Worse yet, Ade detects depressing signs of “business structures being set up to find ways around the rules”. Cue: further dilution, or worse. What is the difference, he challenges readers to discern,”between not paying referral fees, but [sic] paying an up-front marketing fee?”
Posing a fascinating moral dilemma, he asks his readers whether they would be happy to make money by doing something they wouldn’t necessarily want to tell their customers about e.g. “adding £500 to the cost of a £1,000 car repair bill.”
So people acting selfishly, people attempting to dilute things, and people trading in such instruments as up-front marketing fees all clearly have no place in insurers’ window displays. But one thing Mr Furnish would like to see there is independent medical assessors, who he thinks might prove reassuring to decent honest (prospective) policyholders as they firmly but fairly instruct would-be whiplash claimants to ‘do one’ and take their imaginary injuries with them.
Another thing that might look good in the window would be some of the ill-defined but “genuinely great” initiatives coming from “parts of the industry”. These apparently involve insurers engaging with people “in a different way and creating transparency around the reasons why some claims should not be paid for the benefit of honest insurance buyers.”
Ade also hails “massive strides” in areas such as insurers “funding entire police departments in helping to catch fraudsters and bringing successful prosecutions.” Some blokes in uniform would certainly look eye-catching in the insurance shop window. Perhaps there is even scope for insurers to buy up some other arms of government, state and civil service and put them to good use too.
“The way ahead is clear,” Ade insists, only slightly implausibly after a diatribe considerably longer, in the final analysis, on rhetoric designed to rouse the spirits and strengthen the resolve of insurers operating in what remains, after all, a ‘nation of shopkeepers’ than on any coherent plan of action.
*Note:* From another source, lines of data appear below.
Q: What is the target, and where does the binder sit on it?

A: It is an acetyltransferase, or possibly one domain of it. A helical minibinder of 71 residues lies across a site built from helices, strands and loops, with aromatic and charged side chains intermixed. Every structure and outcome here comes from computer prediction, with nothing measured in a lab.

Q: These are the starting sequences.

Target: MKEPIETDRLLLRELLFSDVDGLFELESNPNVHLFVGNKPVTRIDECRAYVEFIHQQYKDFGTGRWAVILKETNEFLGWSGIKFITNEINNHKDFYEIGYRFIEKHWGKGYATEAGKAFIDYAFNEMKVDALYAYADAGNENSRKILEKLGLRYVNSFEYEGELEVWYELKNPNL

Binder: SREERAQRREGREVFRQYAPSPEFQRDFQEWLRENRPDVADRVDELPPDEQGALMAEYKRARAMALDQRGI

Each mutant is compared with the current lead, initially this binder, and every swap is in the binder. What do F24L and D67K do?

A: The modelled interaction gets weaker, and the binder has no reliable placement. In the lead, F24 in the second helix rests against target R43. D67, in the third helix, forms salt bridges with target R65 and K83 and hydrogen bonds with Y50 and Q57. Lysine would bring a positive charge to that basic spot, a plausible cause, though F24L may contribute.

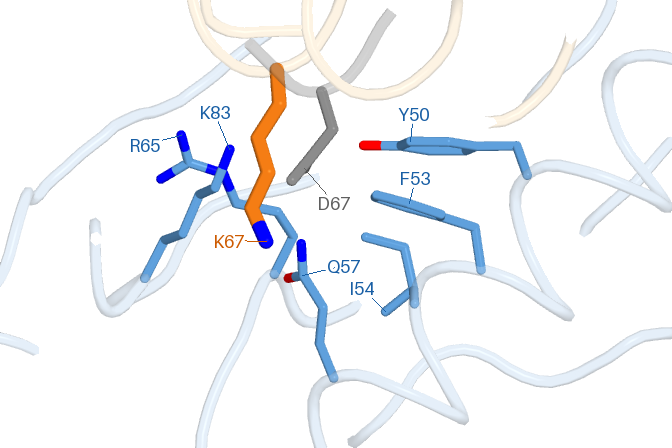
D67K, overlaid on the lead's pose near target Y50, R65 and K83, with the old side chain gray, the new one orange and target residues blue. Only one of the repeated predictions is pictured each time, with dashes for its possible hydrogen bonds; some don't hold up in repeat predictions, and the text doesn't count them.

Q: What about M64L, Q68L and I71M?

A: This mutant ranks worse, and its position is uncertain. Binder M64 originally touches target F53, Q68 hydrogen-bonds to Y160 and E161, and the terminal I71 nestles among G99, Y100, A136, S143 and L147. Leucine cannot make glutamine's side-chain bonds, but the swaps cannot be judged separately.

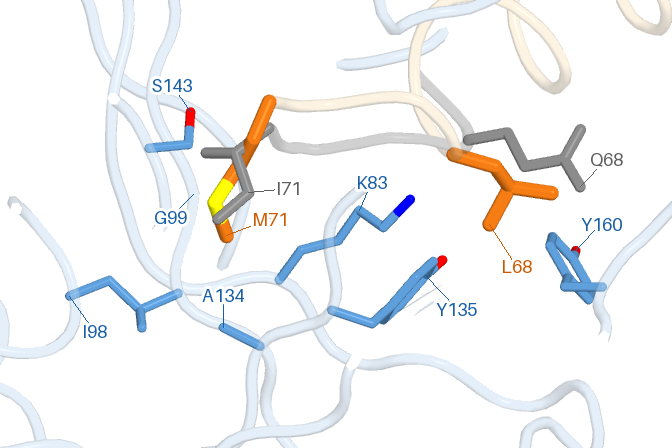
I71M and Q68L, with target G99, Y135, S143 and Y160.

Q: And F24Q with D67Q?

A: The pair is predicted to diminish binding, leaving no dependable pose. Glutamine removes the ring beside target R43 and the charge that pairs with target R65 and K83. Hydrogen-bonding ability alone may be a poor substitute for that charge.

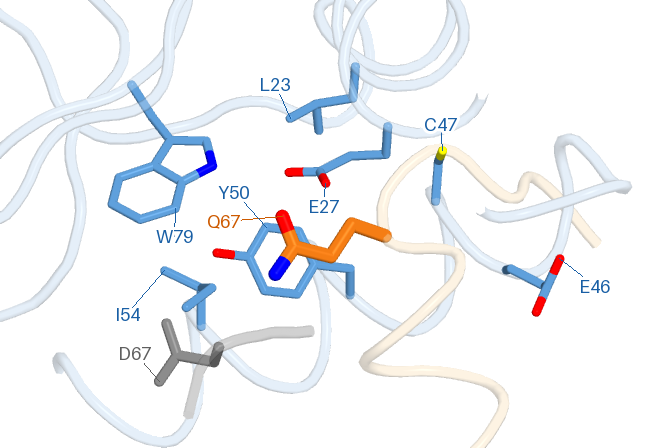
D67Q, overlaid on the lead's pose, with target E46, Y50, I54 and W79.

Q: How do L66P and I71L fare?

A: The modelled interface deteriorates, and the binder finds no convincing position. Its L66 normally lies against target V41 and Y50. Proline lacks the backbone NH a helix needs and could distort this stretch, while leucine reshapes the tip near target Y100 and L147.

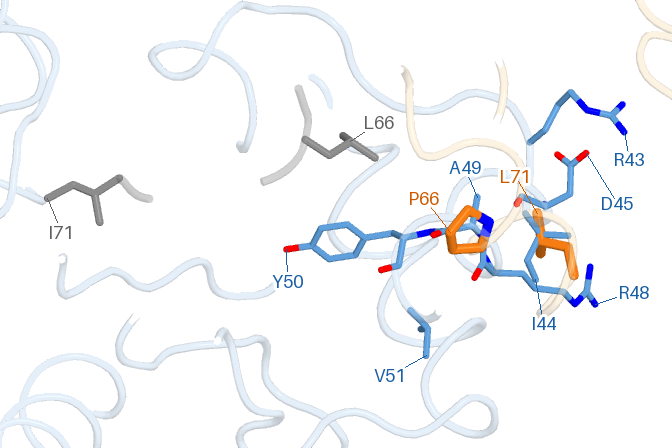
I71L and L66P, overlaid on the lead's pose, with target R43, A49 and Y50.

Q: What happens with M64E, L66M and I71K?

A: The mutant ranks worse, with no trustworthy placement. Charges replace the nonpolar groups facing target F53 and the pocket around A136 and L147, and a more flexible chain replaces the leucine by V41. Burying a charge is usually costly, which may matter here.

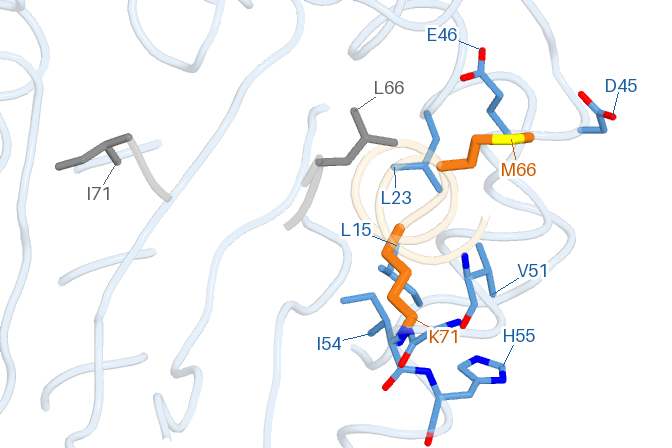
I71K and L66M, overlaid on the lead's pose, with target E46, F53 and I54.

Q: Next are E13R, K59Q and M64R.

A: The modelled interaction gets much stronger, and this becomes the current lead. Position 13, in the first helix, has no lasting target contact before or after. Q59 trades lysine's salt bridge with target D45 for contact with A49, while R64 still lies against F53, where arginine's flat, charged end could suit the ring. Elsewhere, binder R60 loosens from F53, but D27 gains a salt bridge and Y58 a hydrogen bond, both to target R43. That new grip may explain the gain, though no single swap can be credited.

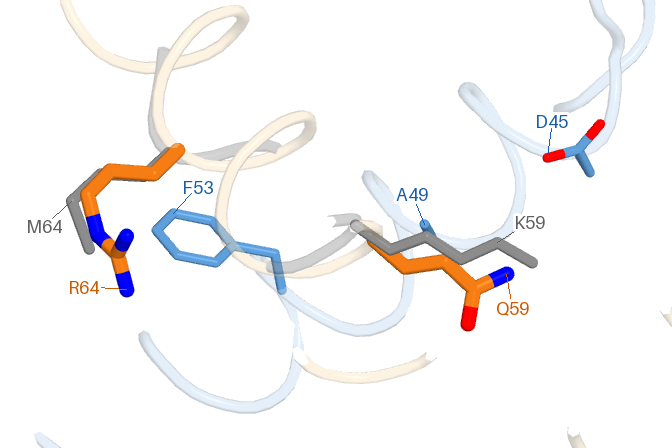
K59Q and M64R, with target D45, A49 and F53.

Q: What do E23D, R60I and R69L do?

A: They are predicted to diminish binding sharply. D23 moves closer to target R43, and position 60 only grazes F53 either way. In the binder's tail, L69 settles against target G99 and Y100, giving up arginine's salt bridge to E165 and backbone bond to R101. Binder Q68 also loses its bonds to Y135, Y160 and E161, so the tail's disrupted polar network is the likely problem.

The first step, Ade concludes, is to get “all parties who play a part in delivering customer service onto the same playing field.” Once they are all lined up on this playing field, perhaps Ade himself could address them from a podium erected under the posts at one end, and attempt to bind them all – though a combination of oratorical mastery and sheer force of personality – to invest in his unified vision for “the future of insurance”.
For, although he is too modest to say as much himself (or perhaps simply not ready to show his hand), surely Adrian Furnish is exactly the powerful domineering leader to fulfil the insurance industry’s secret desires.
Should it all turn out badly, obviously, it would be unfair to blame Insurance Peoples for giving this crazed megalomaniac a platform in the first place. They have column inches to fill just like anyone else – Bankstone News included!
A task, in this instance, we feel confident of having more than amply accomplished.